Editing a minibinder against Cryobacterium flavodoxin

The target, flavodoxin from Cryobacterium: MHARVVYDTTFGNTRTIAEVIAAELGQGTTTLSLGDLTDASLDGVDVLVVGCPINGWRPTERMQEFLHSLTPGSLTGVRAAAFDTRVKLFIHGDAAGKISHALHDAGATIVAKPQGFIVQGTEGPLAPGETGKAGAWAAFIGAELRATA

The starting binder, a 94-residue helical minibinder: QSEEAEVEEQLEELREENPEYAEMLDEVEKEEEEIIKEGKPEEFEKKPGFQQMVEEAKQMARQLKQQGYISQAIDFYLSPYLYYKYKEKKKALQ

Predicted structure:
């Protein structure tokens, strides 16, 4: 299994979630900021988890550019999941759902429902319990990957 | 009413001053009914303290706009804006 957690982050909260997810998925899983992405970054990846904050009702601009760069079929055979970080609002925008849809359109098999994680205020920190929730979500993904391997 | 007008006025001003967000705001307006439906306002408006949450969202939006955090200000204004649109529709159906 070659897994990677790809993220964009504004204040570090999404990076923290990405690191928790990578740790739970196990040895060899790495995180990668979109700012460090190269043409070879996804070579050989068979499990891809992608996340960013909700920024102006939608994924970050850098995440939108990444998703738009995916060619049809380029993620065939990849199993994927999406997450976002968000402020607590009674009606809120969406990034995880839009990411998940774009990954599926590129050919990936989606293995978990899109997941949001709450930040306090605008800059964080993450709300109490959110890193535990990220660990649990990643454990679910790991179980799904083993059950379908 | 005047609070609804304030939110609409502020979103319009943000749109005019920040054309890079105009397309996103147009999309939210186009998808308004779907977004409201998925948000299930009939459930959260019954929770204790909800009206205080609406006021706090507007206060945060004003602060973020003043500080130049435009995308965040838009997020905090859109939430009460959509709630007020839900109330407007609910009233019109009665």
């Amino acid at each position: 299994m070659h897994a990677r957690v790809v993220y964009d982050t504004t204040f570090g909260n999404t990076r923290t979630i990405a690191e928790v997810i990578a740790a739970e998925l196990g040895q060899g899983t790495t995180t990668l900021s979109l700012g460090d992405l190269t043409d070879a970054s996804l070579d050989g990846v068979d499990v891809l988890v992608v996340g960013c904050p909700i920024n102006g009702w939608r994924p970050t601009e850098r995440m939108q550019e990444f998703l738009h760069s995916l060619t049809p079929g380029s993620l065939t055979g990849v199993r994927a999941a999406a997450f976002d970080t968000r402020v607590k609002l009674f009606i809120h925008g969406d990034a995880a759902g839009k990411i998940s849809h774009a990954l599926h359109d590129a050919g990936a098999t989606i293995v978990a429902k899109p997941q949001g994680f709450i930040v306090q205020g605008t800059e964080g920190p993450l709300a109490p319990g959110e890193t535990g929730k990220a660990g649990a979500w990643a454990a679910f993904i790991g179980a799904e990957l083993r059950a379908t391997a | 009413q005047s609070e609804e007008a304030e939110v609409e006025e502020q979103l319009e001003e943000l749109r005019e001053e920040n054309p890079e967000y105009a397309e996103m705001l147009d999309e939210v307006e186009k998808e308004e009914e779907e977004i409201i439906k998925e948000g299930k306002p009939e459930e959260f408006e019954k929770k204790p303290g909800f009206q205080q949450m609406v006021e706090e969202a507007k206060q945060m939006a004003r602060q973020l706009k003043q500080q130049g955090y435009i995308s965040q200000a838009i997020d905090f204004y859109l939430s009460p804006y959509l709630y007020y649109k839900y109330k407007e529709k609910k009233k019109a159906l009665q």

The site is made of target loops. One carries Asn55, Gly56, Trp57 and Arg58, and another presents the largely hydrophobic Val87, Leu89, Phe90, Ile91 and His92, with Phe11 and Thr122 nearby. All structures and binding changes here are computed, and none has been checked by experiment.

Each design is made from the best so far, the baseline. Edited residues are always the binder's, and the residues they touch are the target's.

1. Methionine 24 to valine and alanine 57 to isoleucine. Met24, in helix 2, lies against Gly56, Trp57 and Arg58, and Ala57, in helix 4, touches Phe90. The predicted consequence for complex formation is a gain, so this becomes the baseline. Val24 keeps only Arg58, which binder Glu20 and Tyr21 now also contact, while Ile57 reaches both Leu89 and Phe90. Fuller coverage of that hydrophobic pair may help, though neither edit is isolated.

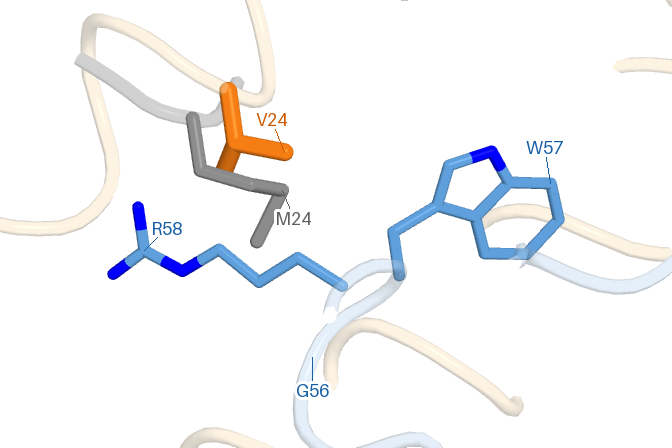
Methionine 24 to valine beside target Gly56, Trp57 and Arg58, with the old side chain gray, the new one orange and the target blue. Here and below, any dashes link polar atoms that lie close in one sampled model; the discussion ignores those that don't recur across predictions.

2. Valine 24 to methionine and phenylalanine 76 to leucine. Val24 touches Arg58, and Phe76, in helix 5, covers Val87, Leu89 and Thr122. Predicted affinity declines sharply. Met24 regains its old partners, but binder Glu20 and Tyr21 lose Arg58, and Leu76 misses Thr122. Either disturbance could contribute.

================

__Task goal__
From the line containing "Methionine 24 to valine beside" to the final line of the data, repeat each line exactly. Include both ends.

__Finished exercise__
Methionine 24 to valine beside target Gly56, Trp57 and Arg58, with the old side chain gray, the new one orange and the target blue. Here and below, any dashes link polar atoms that lie close in one sampled model; the discussion ignores those that don't recur across predictions.

2. Valine 24 to methionine and phenylalanine 76 to leucine. Val24 touches Arg58, and Phe76, in helix 5, covers Val87, Leu89 and Thr122. Predicted affinity declines sharply. Met24 regains its old partners, but binder Glu20 and Tyr21 lose Arg58, and Leu76 misses Thr122. Either disturbance could contribute.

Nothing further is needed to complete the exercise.